Berlin: The Downfall 1945
|Subject||Battle of Berlin|
|Publisher||Viking Press, Penguin Books|
Berlin: The Downfall 1945 (also known as The Fall of Berlin 1945 in the US) is a narrative history by Antony Beevor of the Battle of Berlin during World War II. It was published by Viking Press in 2002, then later by Penguin Books in 2003. The book achieved both critical and commercial success. It has been a number-one best seller in seven countries apart from Britain, and in the top five in another nine countries. Together this book and Beevor's Stalingrad, first published in 1998, have sold nearly three million copies.
The book revisits the events of the Battle of Berlin in 1945 and narrates how the Red Army defeated the Wehrmacht and brought an end to Hitler's Third Reich as well as an end to the war in Europe. The book was accompanied by a BBC Timewatch programme on Beevor's research into the subject.
The book was published in the United States under the title of The Fall of Berlin 1945, and has been translated into 24 languages. The British paperback version was published by Penguin Books in 2003.
The book encountered criticism, especially in Russia, centering on the book's discussion of atrocities committed by the Red Army against German civilians. In particular, the book describes widespread rape of German women and female Soviet forced labourers, both before and after the war. The Russian ambassador to the UK denounced the book as "lies" and "slander against the people who saved the world from Nazism".
Oleg Rzheshevsky, a professor and the president of the Russian Association of World War II Historians, has stated that Beevor is merely resurrecting the discredited and racist views of Neo-Nazi historians, who depicted Soviet troops as subhuman "Asiatic hordes". He argues that Beevor's use of phrases such as "Berliners remember" and "the experiences of the raped German women" were better suited "for pulp fiction, than scientific research". Rzheshevsky also stated that the Germans could have expected an "avalanche of revenge" after what they did in the Soviet Union, but "that did not happen".

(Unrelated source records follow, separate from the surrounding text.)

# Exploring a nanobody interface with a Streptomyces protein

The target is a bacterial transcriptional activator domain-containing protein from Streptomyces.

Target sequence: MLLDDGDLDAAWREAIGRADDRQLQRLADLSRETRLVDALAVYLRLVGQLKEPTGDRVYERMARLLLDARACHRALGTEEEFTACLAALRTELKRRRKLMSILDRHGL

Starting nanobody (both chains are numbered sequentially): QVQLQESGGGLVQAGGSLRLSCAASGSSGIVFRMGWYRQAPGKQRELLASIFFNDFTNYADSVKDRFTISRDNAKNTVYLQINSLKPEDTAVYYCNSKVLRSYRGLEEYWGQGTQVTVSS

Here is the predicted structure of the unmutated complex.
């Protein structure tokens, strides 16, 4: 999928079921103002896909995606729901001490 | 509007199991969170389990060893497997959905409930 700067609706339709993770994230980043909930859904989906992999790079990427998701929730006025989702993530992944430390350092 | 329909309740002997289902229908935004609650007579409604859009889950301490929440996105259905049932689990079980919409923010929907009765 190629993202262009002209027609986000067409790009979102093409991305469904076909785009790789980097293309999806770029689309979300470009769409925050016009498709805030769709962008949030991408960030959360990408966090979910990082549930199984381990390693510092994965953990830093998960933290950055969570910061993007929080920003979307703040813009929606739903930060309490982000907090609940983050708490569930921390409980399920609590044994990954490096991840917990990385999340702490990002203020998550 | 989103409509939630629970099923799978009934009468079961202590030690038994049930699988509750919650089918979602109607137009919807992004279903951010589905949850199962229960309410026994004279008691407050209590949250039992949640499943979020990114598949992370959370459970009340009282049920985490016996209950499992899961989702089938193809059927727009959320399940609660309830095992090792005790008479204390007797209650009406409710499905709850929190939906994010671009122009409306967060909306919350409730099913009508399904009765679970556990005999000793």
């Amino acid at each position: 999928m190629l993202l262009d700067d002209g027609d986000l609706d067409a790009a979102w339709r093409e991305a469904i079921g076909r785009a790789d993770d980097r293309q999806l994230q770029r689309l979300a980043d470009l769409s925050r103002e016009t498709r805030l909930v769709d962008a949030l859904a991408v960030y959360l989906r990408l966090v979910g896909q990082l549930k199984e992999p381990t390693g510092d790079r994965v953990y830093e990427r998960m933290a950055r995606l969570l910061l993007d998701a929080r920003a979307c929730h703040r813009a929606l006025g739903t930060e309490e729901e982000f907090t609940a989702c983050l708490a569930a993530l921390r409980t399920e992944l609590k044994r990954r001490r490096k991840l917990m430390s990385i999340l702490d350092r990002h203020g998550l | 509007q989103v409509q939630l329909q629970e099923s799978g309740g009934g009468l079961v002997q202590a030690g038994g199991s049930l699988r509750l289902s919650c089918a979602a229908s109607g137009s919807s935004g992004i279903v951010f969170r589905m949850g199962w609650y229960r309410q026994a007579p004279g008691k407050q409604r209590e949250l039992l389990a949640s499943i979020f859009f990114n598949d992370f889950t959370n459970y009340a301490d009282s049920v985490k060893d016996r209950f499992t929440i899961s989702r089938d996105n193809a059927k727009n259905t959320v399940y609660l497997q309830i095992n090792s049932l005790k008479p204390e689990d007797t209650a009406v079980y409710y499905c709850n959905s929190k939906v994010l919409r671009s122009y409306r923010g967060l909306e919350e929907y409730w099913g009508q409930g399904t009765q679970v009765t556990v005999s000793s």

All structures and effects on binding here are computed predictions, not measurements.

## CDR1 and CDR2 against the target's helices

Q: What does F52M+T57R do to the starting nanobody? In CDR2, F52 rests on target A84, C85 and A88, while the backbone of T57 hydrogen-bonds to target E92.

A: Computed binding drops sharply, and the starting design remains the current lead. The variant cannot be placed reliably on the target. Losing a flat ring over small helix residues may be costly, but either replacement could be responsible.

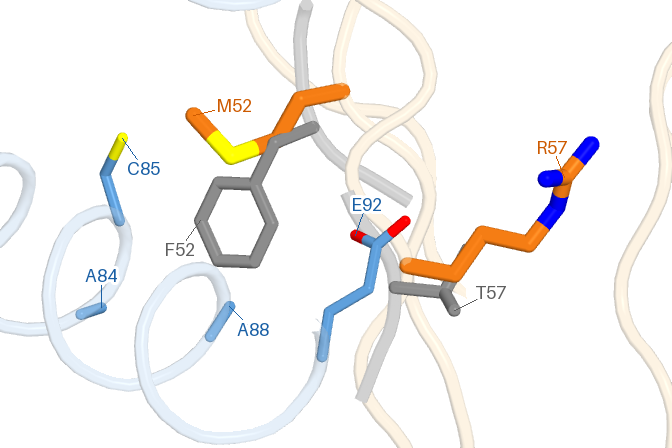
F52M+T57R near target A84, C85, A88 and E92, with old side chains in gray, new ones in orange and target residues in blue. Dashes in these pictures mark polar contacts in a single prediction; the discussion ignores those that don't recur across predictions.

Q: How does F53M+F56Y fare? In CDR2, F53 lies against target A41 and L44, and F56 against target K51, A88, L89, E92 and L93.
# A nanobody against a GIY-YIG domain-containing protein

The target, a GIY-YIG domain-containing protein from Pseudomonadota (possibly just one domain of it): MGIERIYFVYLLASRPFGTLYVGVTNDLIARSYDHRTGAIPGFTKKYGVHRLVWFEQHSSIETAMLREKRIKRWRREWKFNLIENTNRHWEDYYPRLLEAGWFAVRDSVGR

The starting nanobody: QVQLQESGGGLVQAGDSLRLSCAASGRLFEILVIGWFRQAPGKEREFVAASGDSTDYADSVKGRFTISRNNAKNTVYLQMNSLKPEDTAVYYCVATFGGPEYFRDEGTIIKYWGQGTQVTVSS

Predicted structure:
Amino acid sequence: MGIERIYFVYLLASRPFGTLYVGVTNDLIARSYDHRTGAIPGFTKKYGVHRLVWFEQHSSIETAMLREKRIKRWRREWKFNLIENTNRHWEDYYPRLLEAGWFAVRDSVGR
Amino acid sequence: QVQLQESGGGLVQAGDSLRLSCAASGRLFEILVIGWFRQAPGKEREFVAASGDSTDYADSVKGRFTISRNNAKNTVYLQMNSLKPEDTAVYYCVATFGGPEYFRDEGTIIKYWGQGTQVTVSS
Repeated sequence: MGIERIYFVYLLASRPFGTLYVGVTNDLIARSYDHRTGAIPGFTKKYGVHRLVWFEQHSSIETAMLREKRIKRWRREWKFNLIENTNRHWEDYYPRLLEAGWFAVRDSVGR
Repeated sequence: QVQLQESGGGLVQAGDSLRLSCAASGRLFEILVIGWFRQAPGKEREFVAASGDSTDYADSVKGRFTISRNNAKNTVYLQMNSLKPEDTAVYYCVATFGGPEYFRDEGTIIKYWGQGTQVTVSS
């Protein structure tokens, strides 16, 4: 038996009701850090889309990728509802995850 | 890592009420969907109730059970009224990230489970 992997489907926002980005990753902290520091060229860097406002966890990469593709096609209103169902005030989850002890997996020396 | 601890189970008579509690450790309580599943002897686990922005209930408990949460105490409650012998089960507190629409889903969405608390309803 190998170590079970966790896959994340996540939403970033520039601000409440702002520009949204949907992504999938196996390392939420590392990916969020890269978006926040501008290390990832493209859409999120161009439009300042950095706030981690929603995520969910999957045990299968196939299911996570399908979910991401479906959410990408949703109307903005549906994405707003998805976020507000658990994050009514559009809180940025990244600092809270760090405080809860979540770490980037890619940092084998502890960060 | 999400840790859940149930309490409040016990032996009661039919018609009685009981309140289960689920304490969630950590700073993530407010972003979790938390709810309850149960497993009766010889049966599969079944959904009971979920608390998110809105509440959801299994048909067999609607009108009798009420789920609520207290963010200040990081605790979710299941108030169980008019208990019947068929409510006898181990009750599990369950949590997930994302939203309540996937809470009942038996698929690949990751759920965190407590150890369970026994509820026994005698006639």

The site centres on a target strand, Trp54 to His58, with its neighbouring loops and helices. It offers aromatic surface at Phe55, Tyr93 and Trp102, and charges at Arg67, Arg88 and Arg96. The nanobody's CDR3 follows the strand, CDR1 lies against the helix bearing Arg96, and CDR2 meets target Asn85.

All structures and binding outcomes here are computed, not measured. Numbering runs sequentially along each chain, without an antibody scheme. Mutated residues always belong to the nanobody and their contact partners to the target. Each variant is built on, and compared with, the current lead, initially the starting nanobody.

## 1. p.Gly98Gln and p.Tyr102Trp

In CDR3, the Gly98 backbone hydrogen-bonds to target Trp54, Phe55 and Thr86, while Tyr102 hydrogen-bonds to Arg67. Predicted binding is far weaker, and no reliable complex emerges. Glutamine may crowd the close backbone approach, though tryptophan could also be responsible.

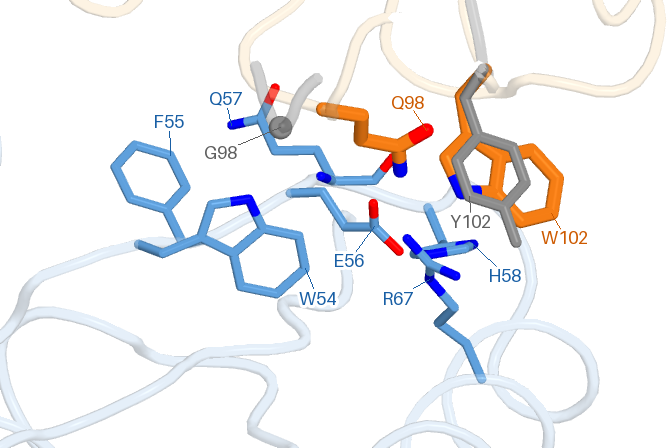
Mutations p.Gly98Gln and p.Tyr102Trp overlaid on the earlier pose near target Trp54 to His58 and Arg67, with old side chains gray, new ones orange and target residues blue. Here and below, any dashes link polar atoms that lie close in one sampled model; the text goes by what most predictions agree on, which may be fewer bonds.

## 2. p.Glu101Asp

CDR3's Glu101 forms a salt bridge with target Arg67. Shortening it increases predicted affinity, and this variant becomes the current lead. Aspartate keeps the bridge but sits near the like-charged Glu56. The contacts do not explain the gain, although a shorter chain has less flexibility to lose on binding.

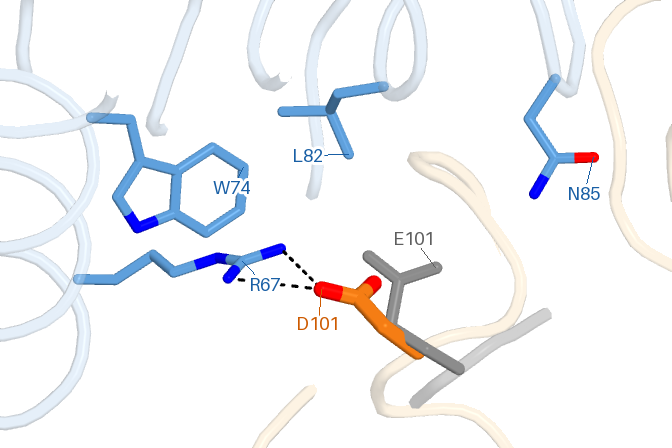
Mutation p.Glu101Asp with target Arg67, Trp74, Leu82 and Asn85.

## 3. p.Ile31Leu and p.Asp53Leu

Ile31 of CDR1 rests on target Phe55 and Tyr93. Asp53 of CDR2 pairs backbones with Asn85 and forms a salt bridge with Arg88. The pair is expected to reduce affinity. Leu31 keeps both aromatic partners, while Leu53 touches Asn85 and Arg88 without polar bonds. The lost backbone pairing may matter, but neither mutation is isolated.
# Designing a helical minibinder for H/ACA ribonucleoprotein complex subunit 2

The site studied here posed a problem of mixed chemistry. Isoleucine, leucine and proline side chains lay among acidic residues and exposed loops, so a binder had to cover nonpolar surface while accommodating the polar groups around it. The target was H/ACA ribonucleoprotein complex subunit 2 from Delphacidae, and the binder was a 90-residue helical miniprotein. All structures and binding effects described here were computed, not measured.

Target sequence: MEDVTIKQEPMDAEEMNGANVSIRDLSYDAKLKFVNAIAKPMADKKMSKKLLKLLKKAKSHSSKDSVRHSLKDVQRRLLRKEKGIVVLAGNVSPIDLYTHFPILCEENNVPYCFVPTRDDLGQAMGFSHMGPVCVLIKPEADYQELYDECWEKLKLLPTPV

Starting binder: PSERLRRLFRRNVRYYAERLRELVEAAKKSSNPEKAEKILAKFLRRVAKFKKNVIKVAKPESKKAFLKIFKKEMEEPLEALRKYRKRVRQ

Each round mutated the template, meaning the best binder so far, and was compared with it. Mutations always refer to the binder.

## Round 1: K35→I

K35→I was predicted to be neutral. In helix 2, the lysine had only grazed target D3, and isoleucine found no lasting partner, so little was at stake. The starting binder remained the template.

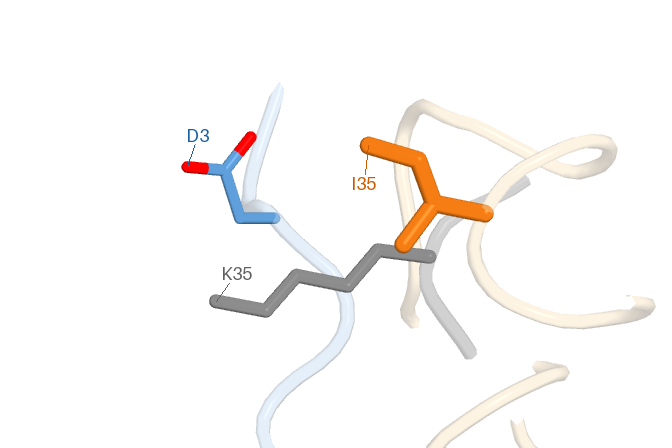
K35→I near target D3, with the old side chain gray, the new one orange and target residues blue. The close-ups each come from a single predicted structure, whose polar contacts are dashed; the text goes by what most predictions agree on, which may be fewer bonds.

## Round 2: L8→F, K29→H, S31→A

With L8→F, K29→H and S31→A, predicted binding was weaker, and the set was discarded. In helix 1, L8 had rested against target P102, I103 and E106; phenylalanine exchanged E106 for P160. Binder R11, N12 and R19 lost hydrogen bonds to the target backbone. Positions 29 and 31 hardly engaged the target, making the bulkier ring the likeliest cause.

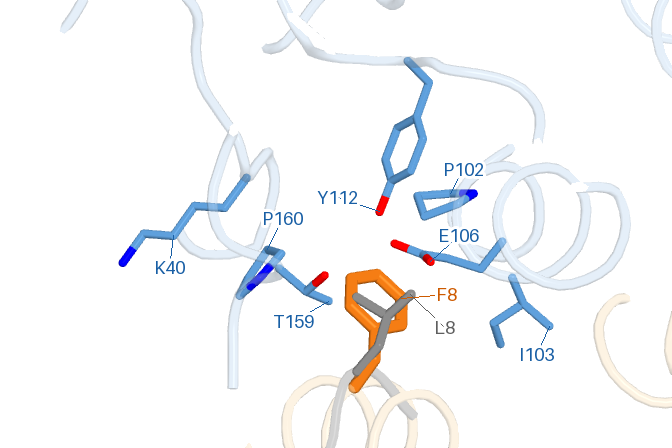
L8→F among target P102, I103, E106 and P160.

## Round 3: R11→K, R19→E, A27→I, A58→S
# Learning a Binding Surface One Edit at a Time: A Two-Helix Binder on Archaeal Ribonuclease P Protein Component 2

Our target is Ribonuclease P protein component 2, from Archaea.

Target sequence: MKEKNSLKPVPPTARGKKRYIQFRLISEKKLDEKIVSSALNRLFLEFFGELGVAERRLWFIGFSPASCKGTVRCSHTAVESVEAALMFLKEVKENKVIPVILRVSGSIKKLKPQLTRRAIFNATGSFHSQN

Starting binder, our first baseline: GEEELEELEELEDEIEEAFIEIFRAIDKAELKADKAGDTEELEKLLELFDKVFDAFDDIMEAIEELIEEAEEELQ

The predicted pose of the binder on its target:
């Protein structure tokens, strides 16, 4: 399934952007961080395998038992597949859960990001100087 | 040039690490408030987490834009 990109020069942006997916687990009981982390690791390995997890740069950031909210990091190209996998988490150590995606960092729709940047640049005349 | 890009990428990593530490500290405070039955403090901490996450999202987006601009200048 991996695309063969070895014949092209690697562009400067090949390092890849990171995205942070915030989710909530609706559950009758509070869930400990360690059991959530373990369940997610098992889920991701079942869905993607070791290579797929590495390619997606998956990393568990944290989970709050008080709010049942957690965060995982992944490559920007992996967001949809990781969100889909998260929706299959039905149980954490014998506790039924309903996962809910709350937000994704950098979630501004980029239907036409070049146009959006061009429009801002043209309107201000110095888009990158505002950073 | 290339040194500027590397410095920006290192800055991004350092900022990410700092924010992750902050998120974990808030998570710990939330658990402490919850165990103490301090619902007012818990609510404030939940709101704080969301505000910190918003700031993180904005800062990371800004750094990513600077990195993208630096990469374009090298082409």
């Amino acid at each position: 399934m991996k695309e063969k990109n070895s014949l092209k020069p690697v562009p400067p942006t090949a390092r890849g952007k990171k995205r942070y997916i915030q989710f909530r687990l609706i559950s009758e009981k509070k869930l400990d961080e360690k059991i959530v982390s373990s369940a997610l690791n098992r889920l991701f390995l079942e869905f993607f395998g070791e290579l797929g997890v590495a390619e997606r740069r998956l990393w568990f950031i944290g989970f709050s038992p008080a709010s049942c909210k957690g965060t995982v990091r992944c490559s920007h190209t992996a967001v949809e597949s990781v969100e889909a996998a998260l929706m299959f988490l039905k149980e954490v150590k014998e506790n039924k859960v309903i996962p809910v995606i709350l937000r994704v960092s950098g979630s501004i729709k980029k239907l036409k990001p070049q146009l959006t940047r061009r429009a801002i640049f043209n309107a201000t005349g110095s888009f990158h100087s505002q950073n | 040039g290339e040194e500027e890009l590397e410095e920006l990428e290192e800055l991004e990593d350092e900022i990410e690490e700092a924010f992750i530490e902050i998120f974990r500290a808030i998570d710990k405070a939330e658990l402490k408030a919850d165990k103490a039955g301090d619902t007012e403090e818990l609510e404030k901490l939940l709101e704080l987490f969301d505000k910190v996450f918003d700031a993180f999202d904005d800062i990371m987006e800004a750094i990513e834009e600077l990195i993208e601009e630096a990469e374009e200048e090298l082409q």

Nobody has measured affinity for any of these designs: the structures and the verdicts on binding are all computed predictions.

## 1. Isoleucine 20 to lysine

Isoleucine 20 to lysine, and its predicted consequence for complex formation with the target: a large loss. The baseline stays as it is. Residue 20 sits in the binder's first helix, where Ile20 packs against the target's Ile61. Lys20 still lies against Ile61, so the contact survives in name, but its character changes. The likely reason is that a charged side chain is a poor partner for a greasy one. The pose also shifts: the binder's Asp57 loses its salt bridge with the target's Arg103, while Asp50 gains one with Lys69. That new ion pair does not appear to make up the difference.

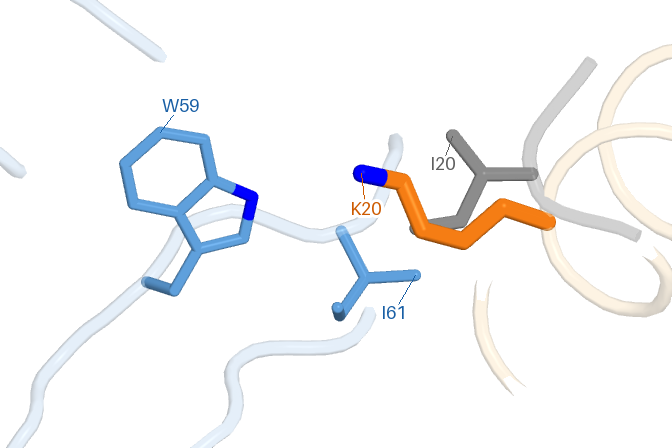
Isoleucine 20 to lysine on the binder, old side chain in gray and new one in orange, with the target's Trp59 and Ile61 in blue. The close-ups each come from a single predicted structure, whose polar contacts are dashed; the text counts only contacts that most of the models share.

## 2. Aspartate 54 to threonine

Beevor responded by stating that he used excerpts from the report of General Tsigankov, the chief of the political department of the 1st Ukrainian Front, as a source. He wrote: "the bulk of the evidence on the subject came from Soviet sources, especially the NKVD reports in GARF (State Archive of the Russian Federation), and a wide range of reliable personal accounts". Beevor also stated that he hopes Russian historians will "take a more objective approach to material in their own archives which are at odds to the heroic myth of the Red Army as 'liberators' in 1945".
UK historian Richard Overy, from the University of Exeter, has criticized Russian reaction to the book and defended Beevor. Overy accused the Russians of refusing to acknowledge Soviet war crimes, "Partly this is because they felt that much of it was justified vengeance against an enemy who committed much worse, and partly it was because they were writing the victors' history".